In the records below, find each line holding the word "cannot" and copy it.

:: SUPPLIED DATA

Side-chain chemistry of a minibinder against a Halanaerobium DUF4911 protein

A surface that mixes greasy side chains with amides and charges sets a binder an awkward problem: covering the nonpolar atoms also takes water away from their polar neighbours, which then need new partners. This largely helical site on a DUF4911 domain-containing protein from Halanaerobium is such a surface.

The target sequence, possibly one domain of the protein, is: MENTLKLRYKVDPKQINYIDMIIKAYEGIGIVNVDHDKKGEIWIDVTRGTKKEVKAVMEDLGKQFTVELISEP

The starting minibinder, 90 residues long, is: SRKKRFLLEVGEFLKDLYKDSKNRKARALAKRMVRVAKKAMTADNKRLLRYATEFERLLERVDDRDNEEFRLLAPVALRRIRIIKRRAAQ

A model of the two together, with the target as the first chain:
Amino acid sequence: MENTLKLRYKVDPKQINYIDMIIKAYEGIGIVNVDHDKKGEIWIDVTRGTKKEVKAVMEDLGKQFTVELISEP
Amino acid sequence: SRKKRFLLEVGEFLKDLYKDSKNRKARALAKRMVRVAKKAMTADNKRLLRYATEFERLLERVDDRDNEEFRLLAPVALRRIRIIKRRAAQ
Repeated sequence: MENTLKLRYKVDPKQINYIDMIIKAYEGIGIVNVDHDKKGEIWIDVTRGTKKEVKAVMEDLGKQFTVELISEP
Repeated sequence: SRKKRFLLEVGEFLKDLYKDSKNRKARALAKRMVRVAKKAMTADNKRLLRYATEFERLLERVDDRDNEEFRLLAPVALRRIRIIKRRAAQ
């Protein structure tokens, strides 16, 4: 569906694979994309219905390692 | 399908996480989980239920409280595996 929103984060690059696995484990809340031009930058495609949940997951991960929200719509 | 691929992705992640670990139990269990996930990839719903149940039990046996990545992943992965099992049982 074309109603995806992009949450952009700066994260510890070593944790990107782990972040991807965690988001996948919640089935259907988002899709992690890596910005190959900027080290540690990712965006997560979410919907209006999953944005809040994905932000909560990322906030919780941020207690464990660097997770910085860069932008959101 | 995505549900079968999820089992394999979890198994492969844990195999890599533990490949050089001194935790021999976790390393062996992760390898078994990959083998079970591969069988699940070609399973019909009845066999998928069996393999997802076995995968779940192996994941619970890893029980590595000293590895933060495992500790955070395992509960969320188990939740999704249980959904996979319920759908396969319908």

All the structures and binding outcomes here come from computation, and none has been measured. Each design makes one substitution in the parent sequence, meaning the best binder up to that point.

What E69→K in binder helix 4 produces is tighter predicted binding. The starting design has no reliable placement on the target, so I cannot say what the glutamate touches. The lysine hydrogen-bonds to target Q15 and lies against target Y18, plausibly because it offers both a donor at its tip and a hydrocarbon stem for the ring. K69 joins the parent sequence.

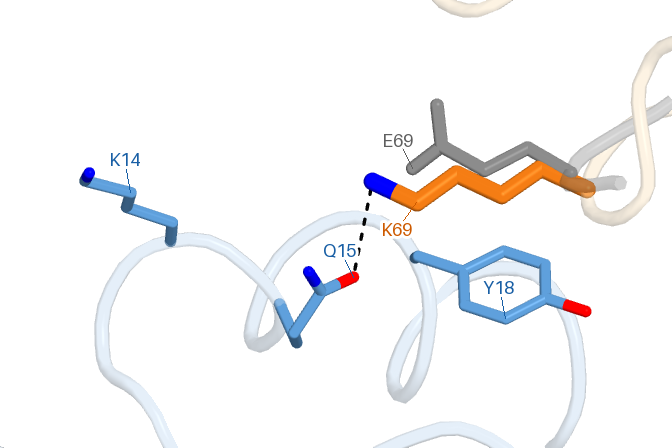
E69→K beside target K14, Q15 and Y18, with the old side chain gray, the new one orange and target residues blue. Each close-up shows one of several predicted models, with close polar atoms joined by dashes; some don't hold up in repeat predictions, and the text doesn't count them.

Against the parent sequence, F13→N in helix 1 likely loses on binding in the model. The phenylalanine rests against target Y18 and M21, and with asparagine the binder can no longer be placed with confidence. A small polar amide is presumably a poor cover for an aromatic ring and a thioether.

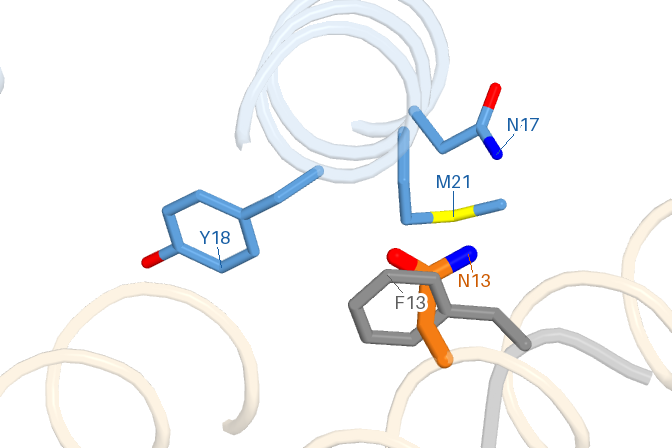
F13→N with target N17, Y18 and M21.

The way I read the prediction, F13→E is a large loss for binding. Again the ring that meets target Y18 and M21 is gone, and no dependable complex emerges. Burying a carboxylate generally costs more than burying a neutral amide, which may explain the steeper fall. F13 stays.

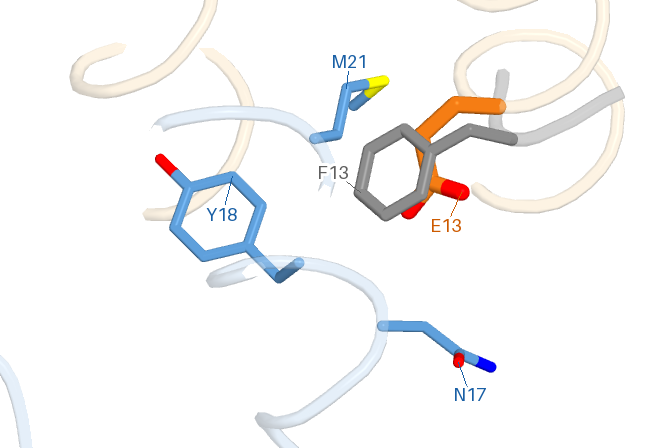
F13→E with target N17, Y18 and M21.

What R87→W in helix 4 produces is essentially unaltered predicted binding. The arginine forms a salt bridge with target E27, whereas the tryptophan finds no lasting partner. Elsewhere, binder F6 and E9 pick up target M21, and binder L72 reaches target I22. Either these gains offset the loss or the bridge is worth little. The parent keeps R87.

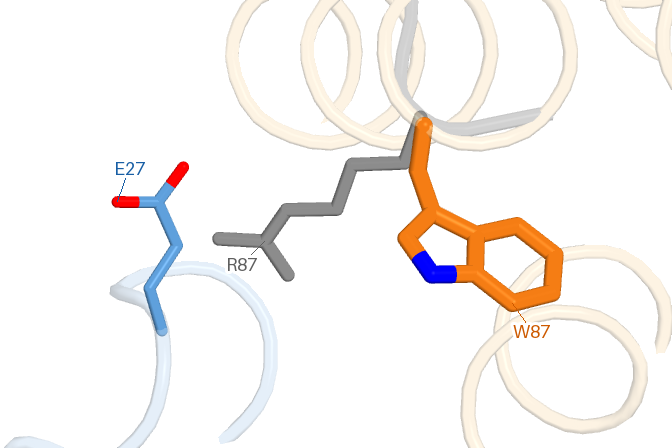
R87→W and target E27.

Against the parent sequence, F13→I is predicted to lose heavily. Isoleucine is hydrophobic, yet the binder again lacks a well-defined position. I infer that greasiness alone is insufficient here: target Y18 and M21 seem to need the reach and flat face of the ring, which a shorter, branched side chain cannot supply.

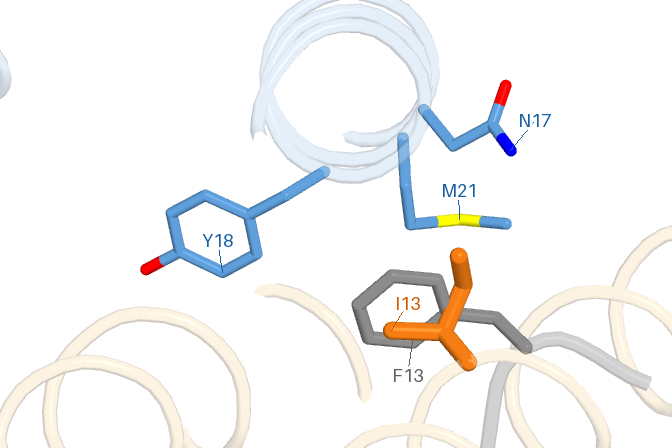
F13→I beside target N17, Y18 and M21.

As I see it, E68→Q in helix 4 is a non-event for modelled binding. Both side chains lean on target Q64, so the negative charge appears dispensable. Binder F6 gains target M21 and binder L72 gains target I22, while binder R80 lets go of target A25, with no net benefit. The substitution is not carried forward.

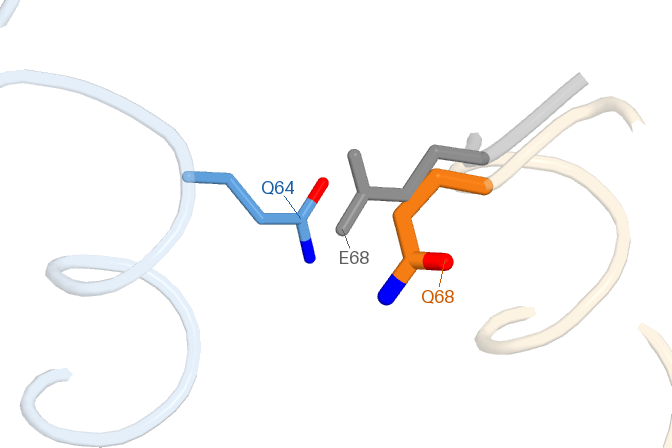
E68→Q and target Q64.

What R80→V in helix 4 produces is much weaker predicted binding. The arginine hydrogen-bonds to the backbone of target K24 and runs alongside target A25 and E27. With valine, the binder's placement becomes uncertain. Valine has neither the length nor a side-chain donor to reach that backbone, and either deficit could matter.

::::

_THE COMPLETED TASK_.
What E69→K in binder helix 4 produces is tighter predicted binding. The starting design has no reliable placement on the target, so I cannot say what the glutamate touches. The lysine hydrogen-bonds to target Q15 and lies against target Y18, plausibly because it offers both a donor at its tip and a hydrocarbon stem for the ring. K69 joins the parent sequence.
Against the parent sequence, F13→I is predicted to lose heavily. Isoleucine is hydrophobic, yet the binder again lacks a well-defined position. I infer that greasiness alone is insufficient here: target Y18 and M21 seem to need the reach and flat face of the ring, which a shorter, branched side chain cannot supply.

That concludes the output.